TASK REQUIREMENTS
When you have gone through the records below, state only how many lines include the word "scheme".

---

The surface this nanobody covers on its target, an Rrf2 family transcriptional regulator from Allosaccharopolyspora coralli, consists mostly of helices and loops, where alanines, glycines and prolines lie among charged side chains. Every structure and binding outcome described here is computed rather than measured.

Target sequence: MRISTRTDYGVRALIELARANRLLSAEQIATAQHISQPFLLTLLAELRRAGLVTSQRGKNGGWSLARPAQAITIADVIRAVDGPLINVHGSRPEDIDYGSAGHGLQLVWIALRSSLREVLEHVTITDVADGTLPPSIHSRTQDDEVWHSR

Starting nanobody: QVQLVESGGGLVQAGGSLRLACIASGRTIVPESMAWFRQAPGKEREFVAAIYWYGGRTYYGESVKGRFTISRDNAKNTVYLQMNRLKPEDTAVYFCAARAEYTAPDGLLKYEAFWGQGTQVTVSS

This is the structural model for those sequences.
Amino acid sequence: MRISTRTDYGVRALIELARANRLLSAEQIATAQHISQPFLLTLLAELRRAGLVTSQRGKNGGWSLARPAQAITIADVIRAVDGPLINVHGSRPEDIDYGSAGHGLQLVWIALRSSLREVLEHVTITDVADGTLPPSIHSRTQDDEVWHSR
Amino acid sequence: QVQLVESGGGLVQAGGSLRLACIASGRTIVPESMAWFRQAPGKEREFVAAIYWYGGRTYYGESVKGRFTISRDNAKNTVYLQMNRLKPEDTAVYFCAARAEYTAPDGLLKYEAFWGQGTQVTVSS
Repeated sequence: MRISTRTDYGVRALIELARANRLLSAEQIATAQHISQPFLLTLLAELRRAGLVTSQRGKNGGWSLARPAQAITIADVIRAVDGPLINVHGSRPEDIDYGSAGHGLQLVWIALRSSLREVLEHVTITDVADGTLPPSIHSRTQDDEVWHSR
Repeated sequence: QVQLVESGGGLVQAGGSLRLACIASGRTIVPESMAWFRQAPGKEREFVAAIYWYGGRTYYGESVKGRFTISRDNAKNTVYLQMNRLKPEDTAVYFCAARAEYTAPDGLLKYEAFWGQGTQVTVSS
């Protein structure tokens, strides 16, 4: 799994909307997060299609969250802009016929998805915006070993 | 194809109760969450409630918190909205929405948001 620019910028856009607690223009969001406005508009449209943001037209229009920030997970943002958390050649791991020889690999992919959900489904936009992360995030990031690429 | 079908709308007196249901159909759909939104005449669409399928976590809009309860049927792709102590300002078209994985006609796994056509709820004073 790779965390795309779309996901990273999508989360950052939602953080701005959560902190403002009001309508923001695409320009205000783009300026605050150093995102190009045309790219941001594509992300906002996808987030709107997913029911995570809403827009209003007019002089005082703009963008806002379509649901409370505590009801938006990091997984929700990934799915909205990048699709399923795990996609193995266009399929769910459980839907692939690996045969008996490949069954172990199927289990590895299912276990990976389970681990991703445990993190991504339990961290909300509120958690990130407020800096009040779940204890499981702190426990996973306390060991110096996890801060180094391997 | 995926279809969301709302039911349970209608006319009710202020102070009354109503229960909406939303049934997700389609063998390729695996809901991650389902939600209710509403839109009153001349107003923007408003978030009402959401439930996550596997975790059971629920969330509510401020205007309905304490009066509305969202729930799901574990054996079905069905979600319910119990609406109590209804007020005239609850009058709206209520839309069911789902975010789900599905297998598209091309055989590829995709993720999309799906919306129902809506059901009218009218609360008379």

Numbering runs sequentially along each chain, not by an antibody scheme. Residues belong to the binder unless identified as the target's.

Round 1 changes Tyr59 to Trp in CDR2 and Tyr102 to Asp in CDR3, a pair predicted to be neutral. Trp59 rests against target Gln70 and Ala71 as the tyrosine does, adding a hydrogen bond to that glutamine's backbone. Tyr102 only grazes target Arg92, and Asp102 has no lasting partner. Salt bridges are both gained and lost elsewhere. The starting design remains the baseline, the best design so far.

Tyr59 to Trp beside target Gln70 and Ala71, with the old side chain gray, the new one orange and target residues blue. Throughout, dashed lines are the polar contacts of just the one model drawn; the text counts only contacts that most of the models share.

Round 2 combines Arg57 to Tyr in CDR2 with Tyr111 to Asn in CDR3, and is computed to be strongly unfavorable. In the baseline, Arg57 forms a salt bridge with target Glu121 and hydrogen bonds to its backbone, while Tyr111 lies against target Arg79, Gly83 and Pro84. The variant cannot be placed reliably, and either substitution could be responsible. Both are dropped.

---

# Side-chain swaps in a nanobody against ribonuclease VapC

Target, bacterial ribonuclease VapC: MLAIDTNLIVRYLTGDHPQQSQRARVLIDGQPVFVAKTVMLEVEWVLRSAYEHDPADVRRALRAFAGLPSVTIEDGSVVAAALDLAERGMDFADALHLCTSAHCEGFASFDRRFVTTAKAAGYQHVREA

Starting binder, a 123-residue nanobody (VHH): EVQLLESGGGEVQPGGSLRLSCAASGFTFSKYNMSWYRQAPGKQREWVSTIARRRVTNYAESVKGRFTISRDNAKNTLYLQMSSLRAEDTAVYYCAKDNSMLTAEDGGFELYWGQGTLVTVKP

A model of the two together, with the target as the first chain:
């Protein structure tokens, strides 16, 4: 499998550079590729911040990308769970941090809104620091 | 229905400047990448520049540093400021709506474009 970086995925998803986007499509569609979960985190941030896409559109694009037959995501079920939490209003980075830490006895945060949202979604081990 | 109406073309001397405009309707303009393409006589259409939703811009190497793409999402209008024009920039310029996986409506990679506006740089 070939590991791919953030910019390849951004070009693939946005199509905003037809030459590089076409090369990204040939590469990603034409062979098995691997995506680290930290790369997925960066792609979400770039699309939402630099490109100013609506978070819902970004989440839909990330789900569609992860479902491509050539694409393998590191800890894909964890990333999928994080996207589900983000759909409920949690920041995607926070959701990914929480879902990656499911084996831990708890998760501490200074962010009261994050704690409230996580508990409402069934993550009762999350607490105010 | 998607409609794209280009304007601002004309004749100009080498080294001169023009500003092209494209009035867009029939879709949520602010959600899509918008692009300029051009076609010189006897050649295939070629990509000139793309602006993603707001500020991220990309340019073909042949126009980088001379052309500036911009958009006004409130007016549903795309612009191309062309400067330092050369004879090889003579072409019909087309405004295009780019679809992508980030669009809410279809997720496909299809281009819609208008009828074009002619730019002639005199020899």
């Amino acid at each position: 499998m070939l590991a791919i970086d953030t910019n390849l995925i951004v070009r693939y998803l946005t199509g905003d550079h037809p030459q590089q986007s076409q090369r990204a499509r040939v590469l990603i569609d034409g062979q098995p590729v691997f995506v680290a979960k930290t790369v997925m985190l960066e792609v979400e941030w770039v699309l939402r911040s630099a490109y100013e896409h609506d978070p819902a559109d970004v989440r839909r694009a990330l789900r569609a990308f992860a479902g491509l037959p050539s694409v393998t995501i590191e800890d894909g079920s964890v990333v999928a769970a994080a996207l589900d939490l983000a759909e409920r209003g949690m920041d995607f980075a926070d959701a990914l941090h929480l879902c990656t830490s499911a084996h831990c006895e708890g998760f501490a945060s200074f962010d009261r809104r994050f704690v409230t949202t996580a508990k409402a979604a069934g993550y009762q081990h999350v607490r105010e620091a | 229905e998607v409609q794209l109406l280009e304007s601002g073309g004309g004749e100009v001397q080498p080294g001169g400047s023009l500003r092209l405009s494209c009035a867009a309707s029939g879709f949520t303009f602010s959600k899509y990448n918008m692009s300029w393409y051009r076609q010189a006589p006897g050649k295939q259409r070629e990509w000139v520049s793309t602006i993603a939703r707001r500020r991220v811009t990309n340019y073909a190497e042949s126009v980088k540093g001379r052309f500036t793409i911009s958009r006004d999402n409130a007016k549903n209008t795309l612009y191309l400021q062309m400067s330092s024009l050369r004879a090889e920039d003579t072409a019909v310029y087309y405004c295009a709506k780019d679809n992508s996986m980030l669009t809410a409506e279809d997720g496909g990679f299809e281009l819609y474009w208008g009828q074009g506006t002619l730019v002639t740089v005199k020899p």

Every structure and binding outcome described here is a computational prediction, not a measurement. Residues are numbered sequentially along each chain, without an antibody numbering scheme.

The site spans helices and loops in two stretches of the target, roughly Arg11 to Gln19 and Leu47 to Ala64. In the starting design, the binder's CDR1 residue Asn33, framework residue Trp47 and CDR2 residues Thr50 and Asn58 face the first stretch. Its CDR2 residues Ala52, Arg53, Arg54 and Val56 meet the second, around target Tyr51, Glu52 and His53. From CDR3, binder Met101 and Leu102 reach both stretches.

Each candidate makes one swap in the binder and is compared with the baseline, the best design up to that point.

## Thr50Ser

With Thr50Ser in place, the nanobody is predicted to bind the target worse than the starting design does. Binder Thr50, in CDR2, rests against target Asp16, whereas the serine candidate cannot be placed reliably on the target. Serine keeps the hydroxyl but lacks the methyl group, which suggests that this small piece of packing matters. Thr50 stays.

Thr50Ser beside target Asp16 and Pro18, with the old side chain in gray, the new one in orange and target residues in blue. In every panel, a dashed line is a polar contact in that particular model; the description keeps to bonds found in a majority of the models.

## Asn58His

---

ANSWER TO THIS TASK
2